(Data extracted from a collection)

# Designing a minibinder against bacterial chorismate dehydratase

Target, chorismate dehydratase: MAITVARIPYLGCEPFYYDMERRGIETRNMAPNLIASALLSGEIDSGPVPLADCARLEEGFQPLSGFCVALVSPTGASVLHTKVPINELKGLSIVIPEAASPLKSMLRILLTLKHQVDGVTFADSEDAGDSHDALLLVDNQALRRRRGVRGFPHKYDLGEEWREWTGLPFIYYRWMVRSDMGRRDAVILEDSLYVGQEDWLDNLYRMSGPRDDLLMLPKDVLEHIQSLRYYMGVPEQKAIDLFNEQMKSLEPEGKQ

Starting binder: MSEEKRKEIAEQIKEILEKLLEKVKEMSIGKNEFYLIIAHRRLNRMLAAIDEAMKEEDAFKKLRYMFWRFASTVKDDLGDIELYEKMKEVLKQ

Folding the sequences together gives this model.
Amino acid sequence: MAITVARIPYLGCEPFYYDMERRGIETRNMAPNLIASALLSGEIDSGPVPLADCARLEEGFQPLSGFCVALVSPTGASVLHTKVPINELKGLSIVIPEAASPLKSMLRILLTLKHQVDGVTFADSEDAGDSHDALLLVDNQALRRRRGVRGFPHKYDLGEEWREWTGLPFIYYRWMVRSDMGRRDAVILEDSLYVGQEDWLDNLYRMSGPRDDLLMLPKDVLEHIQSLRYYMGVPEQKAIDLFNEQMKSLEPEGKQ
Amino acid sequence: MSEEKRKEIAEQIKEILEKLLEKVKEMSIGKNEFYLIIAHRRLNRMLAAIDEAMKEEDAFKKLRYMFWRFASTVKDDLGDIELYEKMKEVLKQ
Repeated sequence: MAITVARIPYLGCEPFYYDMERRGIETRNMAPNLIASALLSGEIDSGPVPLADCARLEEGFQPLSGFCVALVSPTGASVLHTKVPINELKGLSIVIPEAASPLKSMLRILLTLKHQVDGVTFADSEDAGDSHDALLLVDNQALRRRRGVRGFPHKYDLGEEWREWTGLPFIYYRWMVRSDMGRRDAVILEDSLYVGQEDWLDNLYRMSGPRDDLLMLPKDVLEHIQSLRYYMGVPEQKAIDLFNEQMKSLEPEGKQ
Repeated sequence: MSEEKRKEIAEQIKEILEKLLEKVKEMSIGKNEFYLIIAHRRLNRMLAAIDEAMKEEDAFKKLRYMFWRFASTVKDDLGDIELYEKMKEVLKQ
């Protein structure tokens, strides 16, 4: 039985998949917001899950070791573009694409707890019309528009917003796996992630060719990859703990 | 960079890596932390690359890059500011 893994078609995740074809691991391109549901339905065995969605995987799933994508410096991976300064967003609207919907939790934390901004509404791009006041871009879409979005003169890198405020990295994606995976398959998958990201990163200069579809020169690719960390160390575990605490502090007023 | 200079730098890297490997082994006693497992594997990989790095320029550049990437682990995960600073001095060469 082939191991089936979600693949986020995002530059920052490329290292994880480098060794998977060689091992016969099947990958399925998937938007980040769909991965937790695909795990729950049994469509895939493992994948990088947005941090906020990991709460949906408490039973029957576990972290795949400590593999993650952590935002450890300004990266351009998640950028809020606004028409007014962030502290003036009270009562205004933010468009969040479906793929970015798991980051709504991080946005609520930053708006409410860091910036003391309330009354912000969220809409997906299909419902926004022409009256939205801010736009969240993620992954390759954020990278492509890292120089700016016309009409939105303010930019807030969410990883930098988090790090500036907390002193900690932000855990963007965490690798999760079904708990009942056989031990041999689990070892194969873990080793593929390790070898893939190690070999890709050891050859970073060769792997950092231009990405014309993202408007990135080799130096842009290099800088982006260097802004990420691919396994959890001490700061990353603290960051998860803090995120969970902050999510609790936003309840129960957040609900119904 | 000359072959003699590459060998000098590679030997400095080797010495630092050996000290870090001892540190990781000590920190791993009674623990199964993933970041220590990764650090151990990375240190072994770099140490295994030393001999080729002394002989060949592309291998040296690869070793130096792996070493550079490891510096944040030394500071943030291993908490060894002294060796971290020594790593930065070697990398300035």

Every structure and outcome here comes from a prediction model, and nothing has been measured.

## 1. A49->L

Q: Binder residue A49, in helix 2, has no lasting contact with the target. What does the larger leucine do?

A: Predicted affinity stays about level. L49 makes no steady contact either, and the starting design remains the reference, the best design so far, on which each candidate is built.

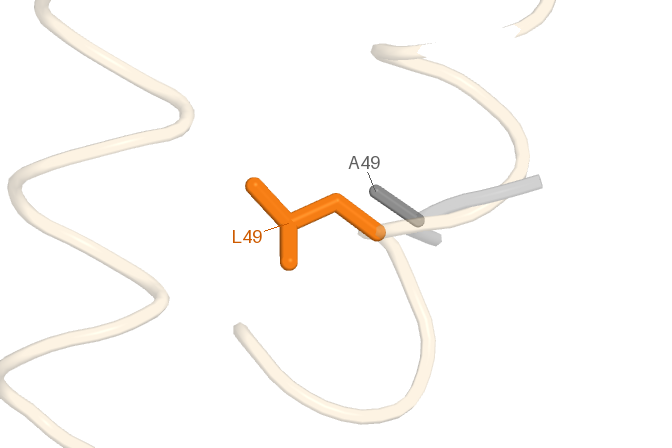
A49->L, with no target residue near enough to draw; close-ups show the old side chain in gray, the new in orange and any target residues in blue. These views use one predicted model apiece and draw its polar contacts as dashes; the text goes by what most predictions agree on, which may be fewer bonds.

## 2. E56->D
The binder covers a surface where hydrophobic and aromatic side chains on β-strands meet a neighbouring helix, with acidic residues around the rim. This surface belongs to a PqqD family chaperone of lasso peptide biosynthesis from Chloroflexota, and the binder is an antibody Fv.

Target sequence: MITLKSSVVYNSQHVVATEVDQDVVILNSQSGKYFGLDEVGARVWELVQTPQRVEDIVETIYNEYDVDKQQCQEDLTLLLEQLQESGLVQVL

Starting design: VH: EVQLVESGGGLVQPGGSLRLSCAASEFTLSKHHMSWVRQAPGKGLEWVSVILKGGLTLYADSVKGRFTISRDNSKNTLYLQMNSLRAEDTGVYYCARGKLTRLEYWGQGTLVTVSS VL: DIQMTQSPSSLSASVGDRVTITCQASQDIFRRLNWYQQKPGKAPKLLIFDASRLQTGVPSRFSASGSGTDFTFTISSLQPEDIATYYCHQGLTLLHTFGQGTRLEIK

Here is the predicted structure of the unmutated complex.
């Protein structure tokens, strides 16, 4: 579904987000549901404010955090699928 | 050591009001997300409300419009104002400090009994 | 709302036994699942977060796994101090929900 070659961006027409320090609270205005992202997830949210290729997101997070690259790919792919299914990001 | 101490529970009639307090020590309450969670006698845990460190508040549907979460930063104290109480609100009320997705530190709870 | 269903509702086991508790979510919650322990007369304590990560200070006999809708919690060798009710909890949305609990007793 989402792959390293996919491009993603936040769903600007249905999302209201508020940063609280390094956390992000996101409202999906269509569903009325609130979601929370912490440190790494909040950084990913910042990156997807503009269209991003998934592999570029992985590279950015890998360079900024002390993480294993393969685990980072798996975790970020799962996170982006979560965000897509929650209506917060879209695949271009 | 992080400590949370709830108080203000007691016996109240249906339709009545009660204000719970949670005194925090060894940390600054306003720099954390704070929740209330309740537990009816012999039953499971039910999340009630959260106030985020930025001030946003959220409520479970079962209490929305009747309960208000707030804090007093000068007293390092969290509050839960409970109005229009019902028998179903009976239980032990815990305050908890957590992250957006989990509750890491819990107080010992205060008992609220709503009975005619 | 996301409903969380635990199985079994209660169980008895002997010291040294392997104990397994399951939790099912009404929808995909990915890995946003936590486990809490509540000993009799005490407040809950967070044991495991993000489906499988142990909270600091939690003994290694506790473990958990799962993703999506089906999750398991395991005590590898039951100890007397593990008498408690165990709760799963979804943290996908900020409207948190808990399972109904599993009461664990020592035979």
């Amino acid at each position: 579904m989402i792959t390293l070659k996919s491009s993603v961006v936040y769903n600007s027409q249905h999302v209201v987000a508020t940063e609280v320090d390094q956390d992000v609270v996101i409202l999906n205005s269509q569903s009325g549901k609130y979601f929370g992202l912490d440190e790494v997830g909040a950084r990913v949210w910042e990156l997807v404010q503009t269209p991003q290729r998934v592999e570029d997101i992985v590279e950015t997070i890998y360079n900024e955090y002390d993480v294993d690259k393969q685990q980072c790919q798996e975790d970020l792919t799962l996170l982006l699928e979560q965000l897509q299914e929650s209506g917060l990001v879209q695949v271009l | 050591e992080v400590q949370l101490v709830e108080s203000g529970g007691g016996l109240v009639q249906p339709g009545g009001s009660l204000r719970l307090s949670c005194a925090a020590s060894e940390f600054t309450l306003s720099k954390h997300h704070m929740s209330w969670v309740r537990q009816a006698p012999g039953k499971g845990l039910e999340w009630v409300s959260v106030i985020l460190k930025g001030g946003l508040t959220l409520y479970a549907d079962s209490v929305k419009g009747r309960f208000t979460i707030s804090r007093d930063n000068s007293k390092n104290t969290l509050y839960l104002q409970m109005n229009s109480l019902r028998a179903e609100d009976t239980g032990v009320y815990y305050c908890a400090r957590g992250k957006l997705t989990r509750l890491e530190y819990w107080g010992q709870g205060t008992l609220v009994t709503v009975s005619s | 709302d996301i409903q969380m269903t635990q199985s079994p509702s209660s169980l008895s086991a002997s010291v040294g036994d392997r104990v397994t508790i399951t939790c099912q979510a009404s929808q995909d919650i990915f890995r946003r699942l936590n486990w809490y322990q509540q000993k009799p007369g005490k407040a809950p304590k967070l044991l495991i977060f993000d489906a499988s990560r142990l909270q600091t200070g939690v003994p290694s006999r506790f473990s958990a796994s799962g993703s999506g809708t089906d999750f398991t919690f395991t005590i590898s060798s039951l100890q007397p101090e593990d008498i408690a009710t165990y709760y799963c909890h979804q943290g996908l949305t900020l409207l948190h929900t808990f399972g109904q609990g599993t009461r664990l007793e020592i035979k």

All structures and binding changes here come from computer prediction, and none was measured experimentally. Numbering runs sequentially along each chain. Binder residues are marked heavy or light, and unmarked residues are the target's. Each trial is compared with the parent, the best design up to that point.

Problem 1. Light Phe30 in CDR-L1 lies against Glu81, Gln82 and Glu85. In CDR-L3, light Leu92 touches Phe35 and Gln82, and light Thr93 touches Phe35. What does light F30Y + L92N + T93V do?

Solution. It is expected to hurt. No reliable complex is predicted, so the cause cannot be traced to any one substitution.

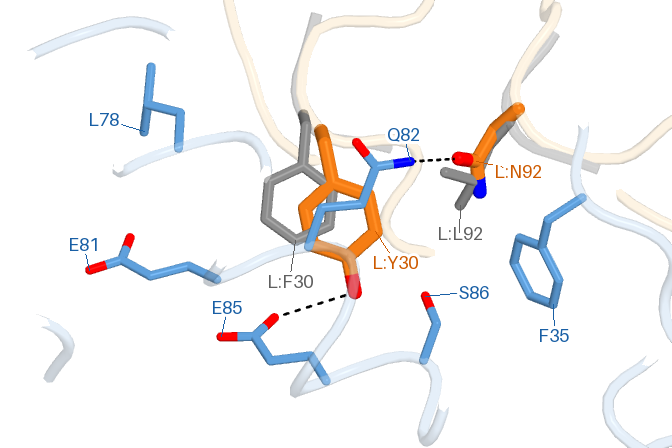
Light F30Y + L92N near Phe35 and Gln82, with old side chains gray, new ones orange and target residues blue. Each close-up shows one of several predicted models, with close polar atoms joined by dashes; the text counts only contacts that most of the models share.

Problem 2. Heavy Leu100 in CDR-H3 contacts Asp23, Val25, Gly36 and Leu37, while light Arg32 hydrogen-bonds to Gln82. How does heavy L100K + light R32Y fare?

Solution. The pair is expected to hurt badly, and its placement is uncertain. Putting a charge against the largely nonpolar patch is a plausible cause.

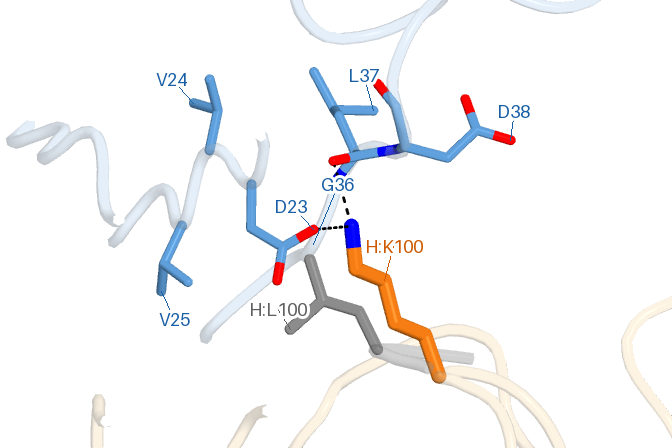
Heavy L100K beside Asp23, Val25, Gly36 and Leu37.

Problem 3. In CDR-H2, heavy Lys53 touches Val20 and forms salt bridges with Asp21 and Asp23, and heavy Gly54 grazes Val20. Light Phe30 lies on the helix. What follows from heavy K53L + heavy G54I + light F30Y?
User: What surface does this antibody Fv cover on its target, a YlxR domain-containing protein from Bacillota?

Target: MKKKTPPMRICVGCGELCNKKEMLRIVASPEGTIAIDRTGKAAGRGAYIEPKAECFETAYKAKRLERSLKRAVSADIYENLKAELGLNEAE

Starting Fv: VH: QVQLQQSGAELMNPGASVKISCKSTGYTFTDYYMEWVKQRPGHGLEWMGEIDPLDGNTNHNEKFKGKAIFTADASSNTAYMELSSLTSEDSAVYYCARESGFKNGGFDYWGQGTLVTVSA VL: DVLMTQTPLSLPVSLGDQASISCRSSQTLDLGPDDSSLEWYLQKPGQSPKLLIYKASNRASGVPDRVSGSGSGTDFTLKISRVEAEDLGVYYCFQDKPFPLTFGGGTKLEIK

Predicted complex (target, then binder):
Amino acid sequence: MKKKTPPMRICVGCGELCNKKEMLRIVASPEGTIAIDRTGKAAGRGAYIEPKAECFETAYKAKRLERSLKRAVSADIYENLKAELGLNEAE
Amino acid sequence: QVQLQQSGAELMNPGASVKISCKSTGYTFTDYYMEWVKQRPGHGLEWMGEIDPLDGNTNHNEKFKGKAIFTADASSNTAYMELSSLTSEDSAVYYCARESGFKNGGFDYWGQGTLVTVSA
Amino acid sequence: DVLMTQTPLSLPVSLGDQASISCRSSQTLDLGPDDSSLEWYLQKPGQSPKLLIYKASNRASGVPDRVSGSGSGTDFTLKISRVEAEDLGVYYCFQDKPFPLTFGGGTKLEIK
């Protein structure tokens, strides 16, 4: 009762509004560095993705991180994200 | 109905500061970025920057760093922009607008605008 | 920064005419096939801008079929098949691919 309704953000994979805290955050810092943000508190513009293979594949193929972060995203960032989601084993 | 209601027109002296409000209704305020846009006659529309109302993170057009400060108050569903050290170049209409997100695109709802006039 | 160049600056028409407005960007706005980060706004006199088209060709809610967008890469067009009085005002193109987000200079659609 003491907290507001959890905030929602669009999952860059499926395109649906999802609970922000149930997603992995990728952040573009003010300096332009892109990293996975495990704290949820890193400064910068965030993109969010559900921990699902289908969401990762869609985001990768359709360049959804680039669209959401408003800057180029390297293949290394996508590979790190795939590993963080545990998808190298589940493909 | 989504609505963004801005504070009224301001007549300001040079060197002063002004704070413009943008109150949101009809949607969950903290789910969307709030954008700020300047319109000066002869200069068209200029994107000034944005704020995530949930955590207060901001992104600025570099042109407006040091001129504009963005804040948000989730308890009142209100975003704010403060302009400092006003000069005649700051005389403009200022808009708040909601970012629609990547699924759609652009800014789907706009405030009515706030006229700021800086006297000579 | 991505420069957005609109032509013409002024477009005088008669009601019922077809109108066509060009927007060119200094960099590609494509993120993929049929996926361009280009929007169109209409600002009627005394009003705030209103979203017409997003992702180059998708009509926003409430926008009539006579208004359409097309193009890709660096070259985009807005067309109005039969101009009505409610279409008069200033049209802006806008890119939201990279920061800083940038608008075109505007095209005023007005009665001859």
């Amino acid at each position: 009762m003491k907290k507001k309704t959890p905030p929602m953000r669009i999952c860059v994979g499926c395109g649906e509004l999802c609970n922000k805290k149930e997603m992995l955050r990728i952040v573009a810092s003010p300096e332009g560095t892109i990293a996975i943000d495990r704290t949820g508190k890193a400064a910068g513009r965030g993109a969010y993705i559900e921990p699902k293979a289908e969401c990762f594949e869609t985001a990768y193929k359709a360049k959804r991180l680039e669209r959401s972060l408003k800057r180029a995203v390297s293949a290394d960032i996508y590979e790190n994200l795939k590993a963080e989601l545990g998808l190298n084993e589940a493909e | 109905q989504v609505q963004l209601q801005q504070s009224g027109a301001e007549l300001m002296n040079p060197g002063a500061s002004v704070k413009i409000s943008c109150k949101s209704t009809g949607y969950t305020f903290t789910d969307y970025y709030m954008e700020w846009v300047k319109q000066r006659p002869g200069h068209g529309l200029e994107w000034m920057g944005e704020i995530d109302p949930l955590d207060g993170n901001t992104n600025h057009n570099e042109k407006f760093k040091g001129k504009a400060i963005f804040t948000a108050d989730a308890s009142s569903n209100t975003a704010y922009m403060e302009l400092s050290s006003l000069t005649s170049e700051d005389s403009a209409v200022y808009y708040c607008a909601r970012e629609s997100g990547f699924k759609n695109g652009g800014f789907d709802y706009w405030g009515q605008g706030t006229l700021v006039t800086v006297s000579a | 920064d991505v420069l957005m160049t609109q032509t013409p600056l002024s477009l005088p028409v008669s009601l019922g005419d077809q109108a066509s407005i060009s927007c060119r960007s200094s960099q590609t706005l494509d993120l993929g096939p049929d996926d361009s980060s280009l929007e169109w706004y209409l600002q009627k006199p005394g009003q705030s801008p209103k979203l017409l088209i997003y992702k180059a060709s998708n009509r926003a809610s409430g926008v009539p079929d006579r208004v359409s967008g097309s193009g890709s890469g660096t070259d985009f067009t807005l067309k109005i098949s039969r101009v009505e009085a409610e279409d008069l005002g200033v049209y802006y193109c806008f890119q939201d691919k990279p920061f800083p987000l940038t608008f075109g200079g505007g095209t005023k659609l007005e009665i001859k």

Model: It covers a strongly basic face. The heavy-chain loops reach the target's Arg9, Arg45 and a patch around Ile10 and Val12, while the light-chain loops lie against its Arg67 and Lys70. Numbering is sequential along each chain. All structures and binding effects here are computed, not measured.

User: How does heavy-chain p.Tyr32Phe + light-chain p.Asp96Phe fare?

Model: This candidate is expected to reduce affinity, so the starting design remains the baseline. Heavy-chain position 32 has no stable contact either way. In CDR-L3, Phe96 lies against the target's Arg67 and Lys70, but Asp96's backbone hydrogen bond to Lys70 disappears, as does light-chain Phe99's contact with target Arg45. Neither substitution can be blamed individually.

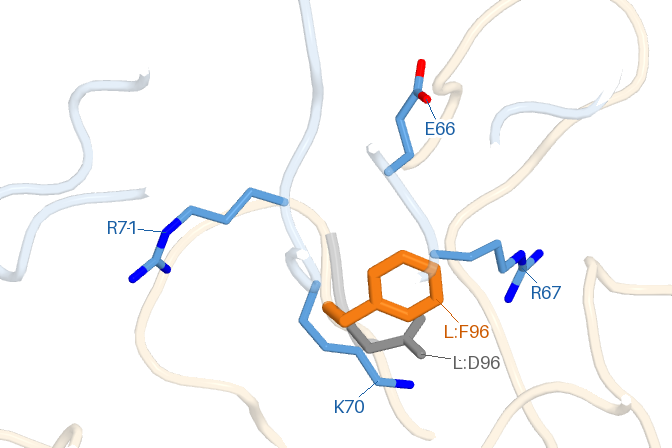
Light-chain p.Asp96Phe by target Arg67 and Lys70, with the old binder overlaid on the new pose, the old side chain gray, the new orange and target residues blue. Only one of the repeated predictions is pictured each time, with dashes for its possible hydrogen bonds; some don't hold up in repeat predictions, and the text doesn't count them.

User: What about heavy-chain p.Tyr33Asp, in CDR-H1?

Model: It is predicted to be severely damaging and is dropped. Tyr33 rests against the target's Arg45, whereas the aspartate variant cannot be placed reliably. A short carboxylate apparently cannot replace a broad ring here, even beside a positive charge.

▶ _Task to complete_
Going through the entries, return every line holding the word "orange".

▶ _Your solution_
A49->L, with no target residue near enough to draw; close-ups show the old side chain in gray, the new in orange and any target residues in blue. These views use one predicted model apiece and draw its polar contacts as dashes; the text goes by what most predictions agree on, which may be fewer bonds.
Light F30Y + L92N near Phe35 and Gln82, with old side chains gray, new ones orange and target residues blue. Each close-up shows one of several predicted models, with close polar atoms joined by dashes; the text counts only contacts that most of the models share.
Light-chain p.Asp96Phe by target Arg67 and Lys70, with the old binder overlaid on the new pose, the old side chain gray, the new orange and target residues blue. Only one of the repeated predictions is pictured each time, with dashes for its possible hydrogen bonds; some don't hold up in repeat predictions, and the text doesn't count them.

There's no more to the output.